Dataset items

-- Opening Marker --

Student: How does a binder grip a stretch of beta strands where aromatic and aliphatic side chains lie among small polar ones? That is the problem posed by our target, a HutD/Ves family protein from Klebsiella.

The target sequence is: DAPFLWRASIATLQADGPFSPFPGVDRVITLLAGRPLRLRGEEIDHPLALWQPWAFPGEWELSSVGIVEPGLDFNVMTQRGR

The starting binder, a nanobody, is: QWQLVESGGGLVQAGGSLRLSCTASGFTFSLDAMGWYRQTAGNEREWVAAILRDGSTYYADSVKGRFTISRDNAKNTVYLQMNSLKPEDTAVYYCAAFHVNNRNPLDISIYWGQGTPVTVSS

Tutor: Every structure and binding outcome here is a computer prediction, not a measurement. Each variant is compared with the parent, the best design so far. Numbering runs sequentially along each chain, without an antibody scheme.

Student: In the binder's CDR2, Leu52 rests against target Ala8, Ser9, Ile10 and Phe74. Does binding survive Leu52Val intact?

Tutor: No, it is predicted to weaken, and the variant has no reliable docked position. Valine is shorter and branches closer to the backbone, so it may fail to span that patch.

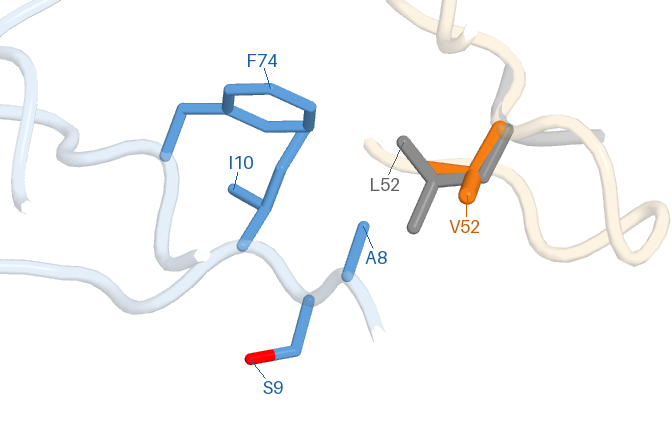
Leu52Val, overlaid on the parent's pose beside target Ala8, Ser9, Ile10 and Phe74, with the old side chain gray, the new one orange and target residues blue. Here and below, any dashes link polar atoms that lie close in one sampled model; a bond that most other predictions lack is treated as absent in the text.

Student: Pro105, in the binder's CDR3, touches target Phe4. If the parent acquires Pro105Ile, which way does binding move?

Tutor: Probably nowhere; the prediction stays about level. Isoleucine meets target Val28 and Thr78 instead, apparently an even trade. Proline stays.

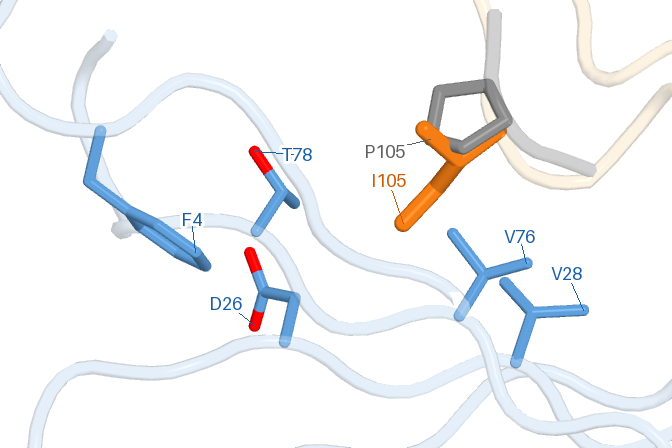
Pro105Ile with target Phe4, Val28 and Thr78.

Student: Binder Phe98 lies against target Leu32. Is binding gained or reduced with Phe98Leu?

-- Closing Marker --

# [EXERCISE DETAILS]
Quote all the lines above exactly as given. Do not include the pictures.

# [TASK ANSWER]
Student: How does a binder grip a stretch of beta strands where aromatic and aliphatic side chains lie among small polar ones? That is the problem posed by our target, a HutD/Ves family protein from Klebsiella.

The target sequence is: DAPFLWRASIATLQADGPFSPFPGVDRVITLLAGRPLRLRGEEIDHPLALWQPWAFPGEWELSSVGIVEPGLDFNVMTQRGR

The starting binder, a nanobody, is: QWQLVESGGGLVQAGGSLRLSCTASGFTFSLDAMGWYRQTAGNEREWVAAILRDGSTYYADSVKGRFTISRDNAKNTVYLQMNSLKPEDTAVYYCAAFHVNNRNPLDISIYWGQGTPVTVSS

Tutor: Every structure and binding outcome here is a computer prediction, not a measurement. Each variant is compared with the parent, the best design so far. Numbering runs sequentially along each chain, without an antibody scheme.

Student: In the binder's CDR2, Leu52 rests against target Ala8, Ser9, Ile10 and Phe74. Does binding survive Leu52Val intact?

Tutor: No, it is predicted to weaken, and the variant has no reliable docked position. Valine is shorter and branches closer to the backbone, so it may fail to span that patch.

Leu52Val, overlaid on the parent's pose beside target Ala8, Ser9, Ile10 and Phe74, with the old side chain gray, the new one orange and target residues blue. Here and below, any dashes link polar atoms that lie close in one sampled model; a bond that most other predictions lack is treated as absent in the text.

Student: Pro105, in the binder's CDR3, touches target Phe4. If the parent acquires Pro105Ile, which way does binding move?

Tutor: Probably nowhere; the prediction stays about level. Isoleucine meets target Val28 and Thr78 instead, apparently an even trade. Proline stays.

Pro105Ile with target Phe4, Val28 and Thr78.

Student: Binder Phe98 lies against target Leu32. Is binding gained or reduced with Phe98Leu?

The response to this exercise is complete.